At 11:45, Liam’s voice came through her earpiece.
“Movement. Three SUVs. Blacked out.”
Her pulse jumped. “Count?”
“Nine. Armed. Tactical.”
She swallowed. “Positions?”
“Perimeter. Overwatch. Three with Thorne.”
Alessia closed her eyes once. Then opened them.
“I’m going out.”
“Alessia—”
“He has to see me,” she said. “If he doesn’t think he’s winning, this doesn’t work.”
A beat of silence.
“Don’t die,” Liam said.
She stepped into the open.
Moonlight spilled through the broken skylights, painting her exposed, alone. She stood still. Waiting patiently.
The doors creaked open.
Marcus Thorne walked in like he owned the place.
Calm. Confident. Flanked by men who didn’t hesitate.
“Lex,” he said, smiling. “You’ve been busy.”
“So have you.”
“You said you had something for me.”
“I do.”
“Then show me.”
“You show me first,” she said. “Proof my grandmother’s alive.”
Thorne chuckled.
“I’m not here to trade.”
Her chest tightened. “What?”
“You really thought I’d negotiate?” He gestured, and the mercenaries raised their weapons. “I’m here to collect.”
The gun pointed towards her temple, she felt cold instantly, not the kind that makes her scared.
“So tell me where O’Sullivan is,” Thorne said, looking around. “Because I know he won't let you come here alone, where is he?.”
Silence.
Thorne sighed. “Pity, he's scared or he let you far death alone.

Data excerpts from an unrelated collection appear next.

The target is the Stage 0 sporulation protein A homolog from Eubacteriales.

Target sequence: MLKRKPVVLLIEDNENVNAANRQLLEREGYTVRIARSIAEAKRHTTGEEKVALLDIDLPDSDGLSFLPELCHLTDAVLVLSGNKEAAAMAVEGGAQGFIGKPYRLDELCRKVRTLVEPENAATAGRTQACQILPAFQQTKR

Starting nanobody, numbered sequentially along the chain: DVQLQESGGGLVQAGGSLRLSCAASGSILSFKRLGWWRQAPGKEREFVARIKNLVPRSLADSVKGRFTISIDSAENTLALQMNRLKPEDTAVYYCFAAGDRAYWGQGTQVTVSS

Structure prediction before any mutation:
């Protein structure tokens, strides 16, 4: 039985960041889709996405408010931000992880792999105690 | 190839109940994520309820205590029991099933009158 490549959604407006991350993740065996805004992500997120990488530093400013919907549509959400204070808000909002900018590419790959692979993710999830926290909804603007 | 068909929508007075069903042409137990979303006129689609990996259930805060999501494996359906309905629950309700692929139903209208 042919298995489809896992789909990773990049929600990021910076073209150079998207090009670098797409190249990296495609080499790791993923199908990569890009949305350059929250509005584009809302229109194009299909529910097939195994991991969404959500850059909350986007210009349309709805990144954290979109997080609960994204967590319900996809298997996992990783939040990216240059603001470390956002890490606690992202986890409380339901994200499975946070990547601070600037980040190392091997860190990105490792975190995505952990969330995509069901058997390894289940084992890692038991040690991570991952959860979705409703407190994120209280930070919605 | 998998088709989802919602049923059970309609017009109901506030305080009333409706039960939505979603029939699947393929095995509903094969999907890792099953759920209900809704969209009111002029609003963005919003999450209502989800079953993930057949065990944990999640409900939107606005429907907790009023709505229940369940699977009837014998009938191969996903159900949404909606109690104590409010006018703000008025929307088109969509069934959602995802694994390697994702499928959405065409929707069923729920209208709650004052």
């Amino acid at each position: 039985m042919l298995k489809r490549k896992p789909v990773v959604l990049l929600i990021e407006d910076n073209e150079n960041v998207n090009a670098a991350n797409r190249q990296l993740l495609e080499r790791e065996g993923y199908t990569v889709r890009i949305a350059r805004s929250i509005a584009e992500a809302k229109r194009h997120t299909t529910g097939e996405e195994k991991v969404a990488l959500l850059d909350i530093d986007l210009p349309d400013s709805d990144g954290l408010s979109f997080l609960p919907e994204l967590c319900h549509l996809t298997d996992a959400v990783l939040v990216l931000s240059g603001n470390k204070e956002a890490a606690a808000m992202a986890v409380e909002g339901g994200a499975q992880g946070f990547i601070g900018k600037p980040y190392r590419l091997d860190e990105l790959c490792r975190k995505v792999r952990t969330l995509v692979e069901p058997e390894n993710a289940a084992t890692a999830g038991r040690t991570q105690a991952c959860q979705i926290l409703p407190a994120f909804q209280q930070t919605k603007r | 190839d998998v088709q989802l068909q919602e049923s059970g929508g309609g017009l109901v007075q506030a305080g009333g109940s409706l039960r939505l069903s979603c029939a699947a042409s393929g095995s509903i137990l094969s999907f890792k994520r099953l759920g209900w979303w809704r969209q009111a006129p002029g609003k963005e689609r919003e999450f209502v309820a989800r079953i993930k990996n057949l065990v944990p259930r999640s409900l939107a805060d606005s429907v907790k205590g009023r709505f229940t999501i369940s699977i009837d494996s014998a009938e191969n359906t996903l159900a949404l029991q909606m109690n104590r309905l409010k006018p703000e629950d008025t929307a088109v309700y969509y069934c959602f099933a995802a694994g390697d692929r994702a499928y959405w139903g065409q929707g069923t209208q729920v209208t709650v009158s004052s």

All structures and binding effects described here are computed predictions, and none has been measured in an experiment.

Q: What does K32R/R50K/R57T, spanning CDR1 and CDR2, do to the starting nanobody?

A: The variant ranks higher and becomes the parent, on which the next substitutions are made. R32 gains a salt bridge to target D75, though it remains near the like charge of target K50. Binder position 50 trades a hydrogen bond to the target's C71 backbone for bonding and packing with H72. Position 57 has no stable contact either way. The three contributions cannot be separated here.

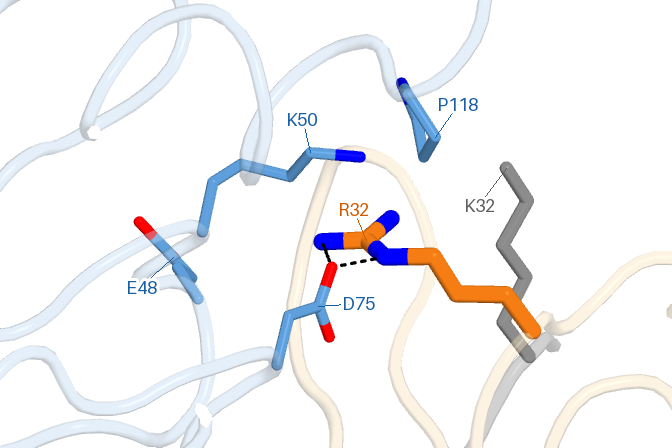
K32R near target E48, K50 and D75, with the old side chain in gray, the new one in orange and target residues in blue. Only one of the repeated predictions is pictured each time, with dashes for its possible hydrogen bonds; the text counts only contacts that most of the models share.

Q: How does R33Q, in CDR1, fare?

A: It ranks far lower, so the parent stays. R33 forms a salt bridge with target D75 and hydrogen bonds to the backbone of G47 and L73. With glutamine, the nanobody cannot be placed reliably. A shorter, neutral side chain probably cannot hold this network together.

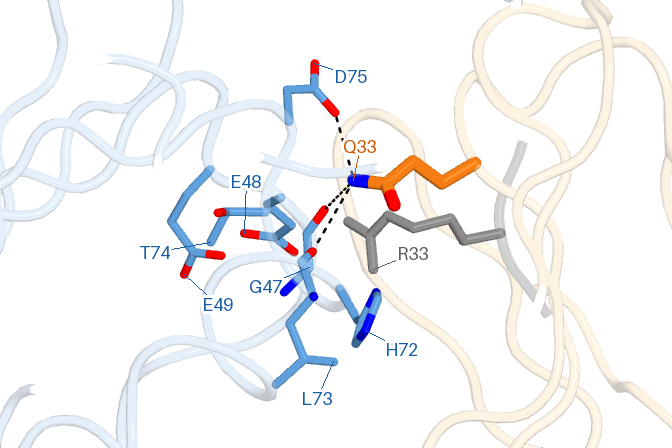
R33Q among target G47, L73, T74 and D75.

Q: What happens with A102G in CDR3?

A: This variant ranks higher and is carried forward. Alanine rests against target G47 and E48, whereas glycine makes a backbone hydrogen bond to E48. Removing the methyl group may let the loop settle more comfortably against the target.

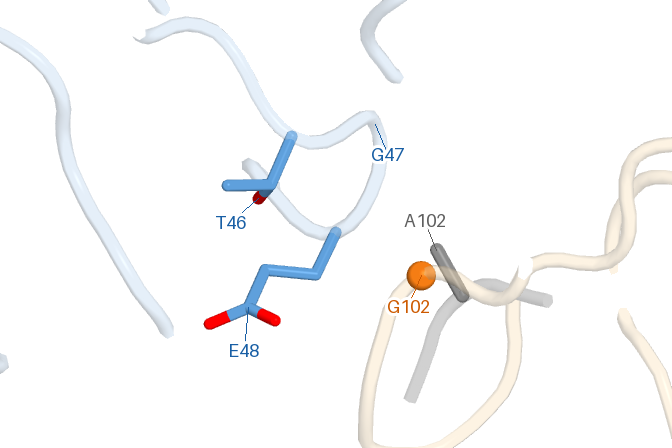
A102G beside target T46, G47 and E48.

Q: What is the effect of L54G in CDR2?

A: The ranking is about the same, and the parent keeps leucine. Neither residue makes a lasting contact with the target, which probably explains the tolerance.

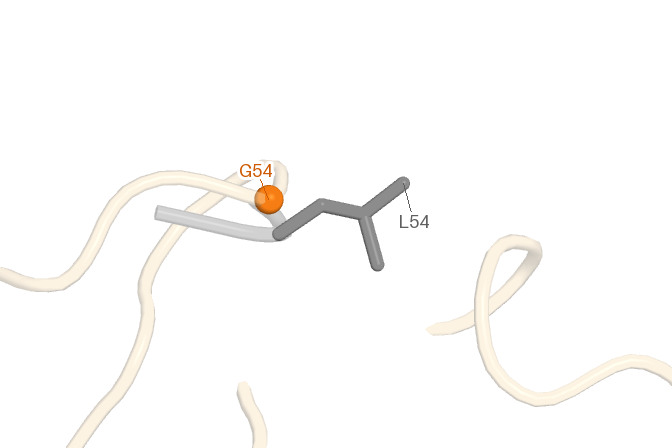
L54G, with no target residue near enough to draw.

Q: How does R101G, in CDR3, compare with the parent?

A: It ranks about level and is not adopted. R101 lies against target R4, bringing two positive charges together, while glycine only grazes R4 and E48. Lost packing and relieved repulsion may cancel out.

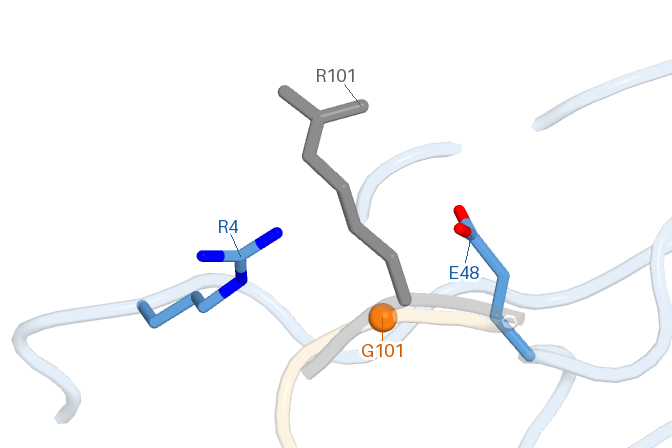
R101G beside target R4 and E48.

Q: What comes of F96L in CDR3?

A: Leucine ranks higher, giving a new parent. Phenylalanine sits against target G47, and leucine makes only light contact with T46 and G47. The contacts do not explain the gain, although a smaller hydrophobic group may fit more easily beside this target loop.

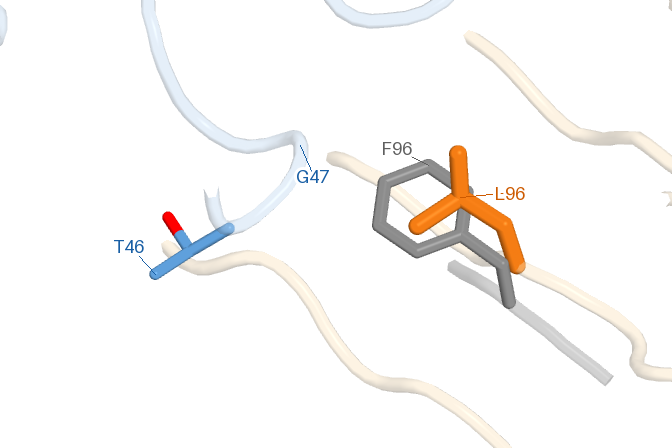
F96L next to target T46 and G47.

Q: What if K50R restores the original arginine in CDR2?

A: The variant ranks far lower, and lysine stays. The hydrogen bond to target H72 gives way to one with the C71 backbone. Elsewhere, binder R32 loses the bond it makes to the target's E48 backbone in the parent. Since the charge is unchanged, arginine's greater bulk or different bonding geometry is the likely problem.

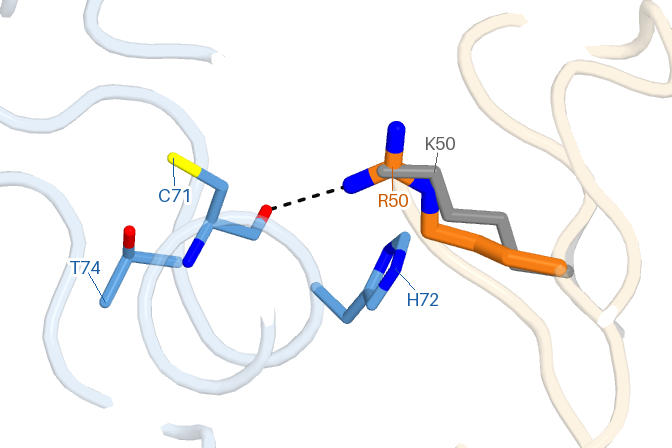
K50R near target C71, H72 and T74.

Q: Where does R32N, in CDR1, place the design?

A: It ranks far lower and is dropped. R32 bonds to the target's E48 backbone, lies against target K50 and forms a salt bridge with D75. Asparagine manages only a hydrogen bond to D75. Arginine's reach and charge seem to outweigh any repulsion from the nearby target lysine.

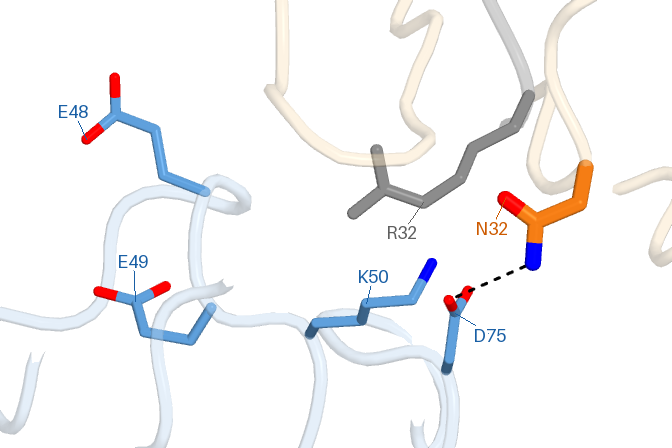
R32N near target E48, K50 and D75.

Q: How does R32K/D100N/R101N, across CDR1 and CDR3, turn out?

Kill her and get me the ledger."
“Wait,” Alessia said quickly. “Kill me and the ledger goes public.”
He hesitated.
Just long enough.
For Liam to launch an attack.
A shot shattered the spotlight.
Darkness swallowed the floor.
Liam’s voice cut through the chaos. “Move!”
Gunfire exploded around her.
Alessia hit the ground, rolling hard behind concrete as bullets tore through the space she’d been standing seconds before.
The trap had sprung.
Not cleanly.
Not safely.
And now there was no plan left only to survival.